◆ Records provided
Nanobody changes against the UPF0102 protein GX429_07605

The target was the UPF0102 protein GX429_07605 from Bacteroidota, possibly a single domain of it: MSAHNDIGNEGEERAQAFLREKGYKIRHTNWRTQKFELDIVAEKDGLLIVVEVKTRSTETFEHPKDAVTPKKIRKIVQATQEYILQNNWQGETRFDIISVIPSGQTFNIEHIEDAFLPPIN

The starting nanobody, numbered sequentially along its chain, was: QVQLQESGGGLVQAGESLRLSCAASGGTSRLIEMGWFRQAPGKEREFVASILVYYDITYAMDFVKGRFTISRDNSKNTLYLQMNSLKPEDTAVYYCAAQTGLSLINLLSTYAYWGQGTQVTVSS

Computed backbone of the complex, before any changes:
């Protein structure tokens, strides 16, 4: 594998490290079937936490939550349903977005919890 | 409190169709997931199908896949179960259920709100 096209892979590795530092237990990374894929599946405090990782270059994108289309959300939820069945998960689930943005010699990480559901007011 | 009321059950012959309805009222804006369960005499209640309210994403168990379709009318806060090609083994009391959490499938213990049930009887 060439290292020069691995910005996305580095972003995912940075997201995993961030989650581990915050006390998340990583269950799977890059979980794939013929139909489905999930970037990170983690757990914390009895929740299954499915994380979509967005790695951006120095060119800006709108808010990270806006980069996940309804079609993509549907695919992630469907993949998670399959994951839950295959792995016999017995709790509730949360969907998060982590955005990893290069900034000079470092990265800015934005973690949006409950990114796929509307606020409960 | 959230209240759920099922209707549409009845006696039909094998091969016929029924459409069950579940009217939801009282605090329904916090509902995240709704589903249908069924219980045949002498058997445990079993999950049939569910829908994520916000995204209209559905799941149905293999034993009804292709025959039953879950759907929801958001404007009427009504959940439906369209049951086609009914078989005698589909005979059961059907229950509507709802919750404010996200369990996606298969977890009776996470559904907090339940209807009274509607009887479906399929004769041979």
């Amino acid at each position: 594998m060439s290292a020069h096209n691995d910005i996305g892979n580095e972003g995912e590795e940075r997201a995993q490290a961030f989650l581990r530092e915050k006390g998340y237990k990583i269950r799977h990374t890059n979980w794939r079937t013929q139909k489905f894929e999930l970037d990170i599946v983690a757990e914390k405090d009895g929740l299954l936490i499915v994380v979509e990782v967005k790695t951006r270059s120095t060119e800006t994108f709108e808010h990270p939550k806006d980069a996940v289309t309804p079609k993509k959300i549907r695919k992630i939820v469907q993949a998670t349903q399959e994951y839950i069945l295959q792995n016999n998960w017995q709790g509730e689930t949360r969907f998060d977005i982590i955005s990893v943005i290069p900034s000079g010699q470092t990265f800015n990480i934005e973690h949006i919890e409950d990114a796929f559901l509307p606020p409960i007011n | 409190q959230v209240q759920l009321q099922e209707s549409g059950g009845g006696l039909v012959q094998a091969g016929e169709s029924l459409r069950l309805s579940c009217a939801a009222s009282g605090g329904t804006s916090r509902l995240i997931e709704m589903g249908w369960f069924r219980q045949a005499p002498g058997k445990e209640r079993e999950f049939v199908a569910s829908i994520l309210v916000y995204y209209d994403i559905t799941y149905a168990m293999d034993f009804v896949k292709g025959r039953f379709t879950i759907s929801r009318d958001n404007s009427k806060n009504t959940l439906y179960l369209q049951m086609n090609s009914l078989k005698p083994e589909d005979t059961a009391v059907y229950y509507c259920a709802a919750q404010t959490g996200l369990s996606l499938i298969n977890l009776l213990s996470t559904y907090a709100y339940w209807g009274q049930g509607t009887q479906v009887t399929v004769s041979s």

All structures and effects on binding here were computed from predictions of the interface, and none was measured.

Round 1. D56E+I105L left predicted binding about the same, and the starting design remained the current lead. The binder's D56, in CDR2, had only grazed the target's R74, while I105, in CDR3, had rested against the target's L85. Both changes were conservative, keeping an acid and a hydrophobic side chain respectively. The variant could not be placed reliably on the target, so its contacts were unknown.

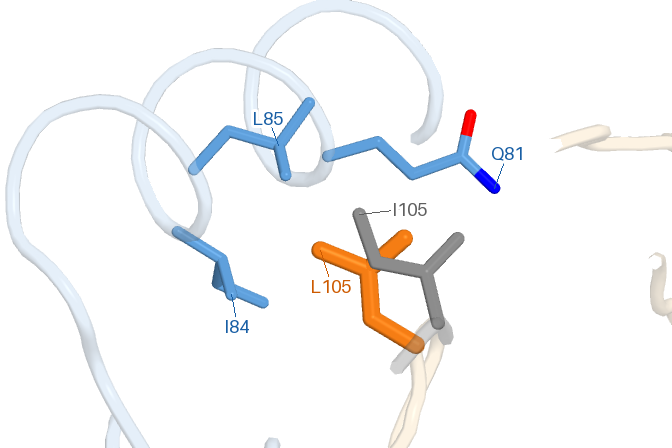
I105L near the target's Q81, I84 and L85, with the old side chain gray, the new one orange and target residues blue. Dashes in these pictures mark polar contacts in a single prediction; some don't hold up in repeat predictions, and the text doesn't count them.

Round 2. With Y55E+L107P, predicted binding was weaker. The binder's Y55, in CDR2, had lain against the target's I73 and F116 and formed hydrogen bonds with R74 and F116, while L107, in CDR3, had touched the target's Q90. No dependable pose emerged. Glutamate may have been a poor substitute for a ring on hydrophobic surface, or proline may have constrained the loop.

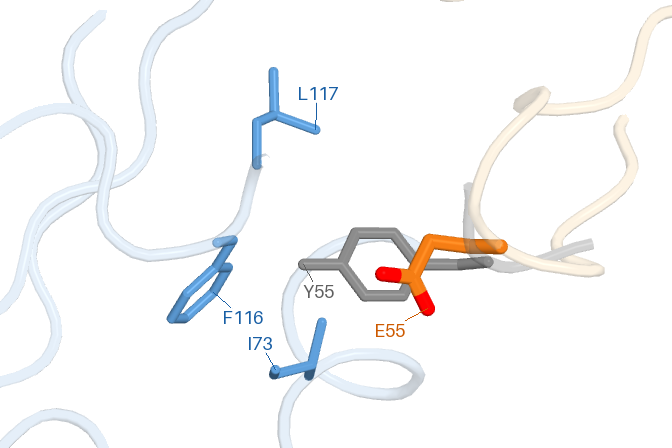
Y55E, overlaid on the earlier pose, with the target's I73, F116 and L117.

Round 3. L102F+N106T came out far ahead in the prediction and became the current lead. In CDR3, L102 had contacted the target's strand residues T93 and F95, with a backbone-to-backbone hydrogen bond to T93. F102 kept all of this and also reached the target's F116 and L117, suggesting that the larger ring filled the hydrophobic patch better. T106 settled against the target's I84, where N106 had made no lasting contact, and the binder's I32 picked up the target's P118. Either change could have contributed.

◆ Prompt
Your reply must contain each entry exactly as written and no pictures.

◆ Finished task
Nanobody changes against the UPF0102 protein GX429_07605

The target was the UPF0102 protein GX429_07605 from Bacteroidota, possibly a single domain of it: MSAHNDIGNEGEERAQAFLREKGYKIRHTNWRTQKFELDIVAEKDGLLIVVEVKTRSTETFEHPKDAVTPKKIRKIVQATQEYILQNNWQGETRFDIISVIPSGQTFNIEHIEDAFLPPIN

The starting nanobody, numbered sequentially along its chain, was: QVQLQESGGGLVQAGESLRLSCAASGGTSRLIEMGWFRQAPGKEREFVASILVYYDITYAMDFVKGRFTISRDNSKNTLYLQMNSLKPEDTAVYYCAAQTGLSLINLLSTYAYWGQGTQVTVSS

Computed backbone of the complex, before any changes:
């Protein structure tokens, strides 16, 4: 594998490290079937936490939550349903977005919890 | 409190169709997931199908896949179960259920709100 096209892979590795530092237990990374894929599946405090990782270059994108289309959300939820069945998960689930943005010699990480559901007011 | 009321059950012959309805009222804006369960005499209640309210994403168990379709009318806060090609083994009391959490499938213990049930009887 060439290292020069691995910005996305580095972003995912940075997201995993961030989650581990915050006390998340990583269950799977890059979980794939013929139909489905999930970037990170983690757990914390009895929740299954499915994380979509967005790695951006120095060119800006709108808010990270806006980069996940309804079609993509549907695919992630469907993949998670399959994951839950295959792995016999017995709790509730949360969907998060982590955005990893290069900034000079470092990265800015934005973690949006409950990114796929509307606020409960 | 959230209240759920099922209707549409009845006696039909094998091969016929029924459409069950579940009217939801009282605090329904916090509902995240709704589903249908069924219980045949002498058997445990079993999950049939569910829908994520916000995204209209559905799941149905293999034993009804292709025959039953879950759907929801958001404007009427009504959940439906369209049951086609009914078989005698589909005979059961059907229950509507709802919750404010996200369990996606298969977890009776996470559904907090339940209807009274509607009887479906399929004769041979």
């Amino acid at each position: 594998m060439s290292a020069h096209n691995d910005i996305g892979n580095e972003g995912e590795e940075r997201a995993q490290a961030f989650l581990r530092e915050k006390g998340y237990k990583i269950r799977h990374t890059n979980w794939r079937t013929q139909k489905f894929e999930l970037d990170i599946v983690a757990e914390k405090d009895g929740l299954l936490i499915v994380v979509e990782v967005k790695t951006r270059s120095t060119e800006t994108f709108e808010h990270p939550k806006d980069a996940v289309t309804p079609k993509k959300i549907r695919k992630i939820v469907q993949a998670t349903q399959e994951y839950i069945l295959q792995n016999n998960w017995q709790g509730e689930t949360r969907f998060d977005i982590i955005s990893v943005i290069p900034s000079g010699q470092t990265f800015n990480i934005e973690h949006i919890e409950d990114a796929f559901l509307p606020p409960i007011n | 409190q959230v209240q759920l009321q099922e209707s549409g059950g009845g006696l039909v012959q094998a091969g016929e169709s029924l459409r069950l309805s579940c009217a939801a009222s009282g605090g329904t804006s916090r509902l995240i997931e709704m589903g249908w369960f069924r219980q045949a005499p002498g058997k445990e209640r079993e999950f049939v199908a569910s829908i994520l309210v916000y995204y209209d994403i559905t799941y149905a168990m293999d034993f009804v896949k292709g025959r039953f379709t879950i759907s929801r009318d958001n404007s009427k806060n009504t959940l439906y179960l369209q049951m086609n090609s009914l078989k005698p083994e589909d005979t059961a009391v059907y229950y509507c259920a709802a919750q404010t959490g996200l369990s996606l499938i298969n977890l009776l213990s996470t559904y907090a709100y339940w209807g009274q049930g509607t009887q479906v009887t399929v004769s041979s």

All structures and effects on binding here were computed from predictions of the interface, and none was measured.

Round 1. D56E+I105L left predicted binding about the same, and the starting design remained the current lead. The binder's D56, in CDR2, had only grazed the target's R74, while I105, in CDR3, had rested against the target's L85. Both changes were conservative, keeping an acid and a hydrophobic side chain respectively. The variant could not be placed reliably on the target, so its contacts were unknown.

I105L near the target's Q81, I84 and L85, with the old side chain gray, the new one orange and target residues blue. Dashes in these pictures mark polar contacts in a single prediction; some don't hold up in repeat predictions, and the text doesn't count them.

Round 2. With Y55E+L107P, predicted binding was weaker. The binder's Y55, in CDR2, had lain against the target's I73 and F116 and formed hydrogen bonds with R74 and F116, while L107, in CDR3, had touched the target's Q90. No dependable pose emerged. Glutamate may have been a poor substitute for a ring on hydrophobic surface, or proline may have constrained the loop.

Y55E, overlaid on the earlier pose, with the target's I73, F116 and L117.

Round 3. L102F+N106T came out far ahead in the prediction and became the current lead. In CDR3, L102 had contacted the target's strand residues T93 and F95, with a backbone-to-backbone hydrogen bond to T93. F102 kept all of this and also reached the target's F116 and L117, suggesting that the larger ring filled the hydrophobic patch better. T106 settled against the target's I84, where N106 had made no lasting contact, and the binder's I32 picked up the target's P118. Either change could have contributed.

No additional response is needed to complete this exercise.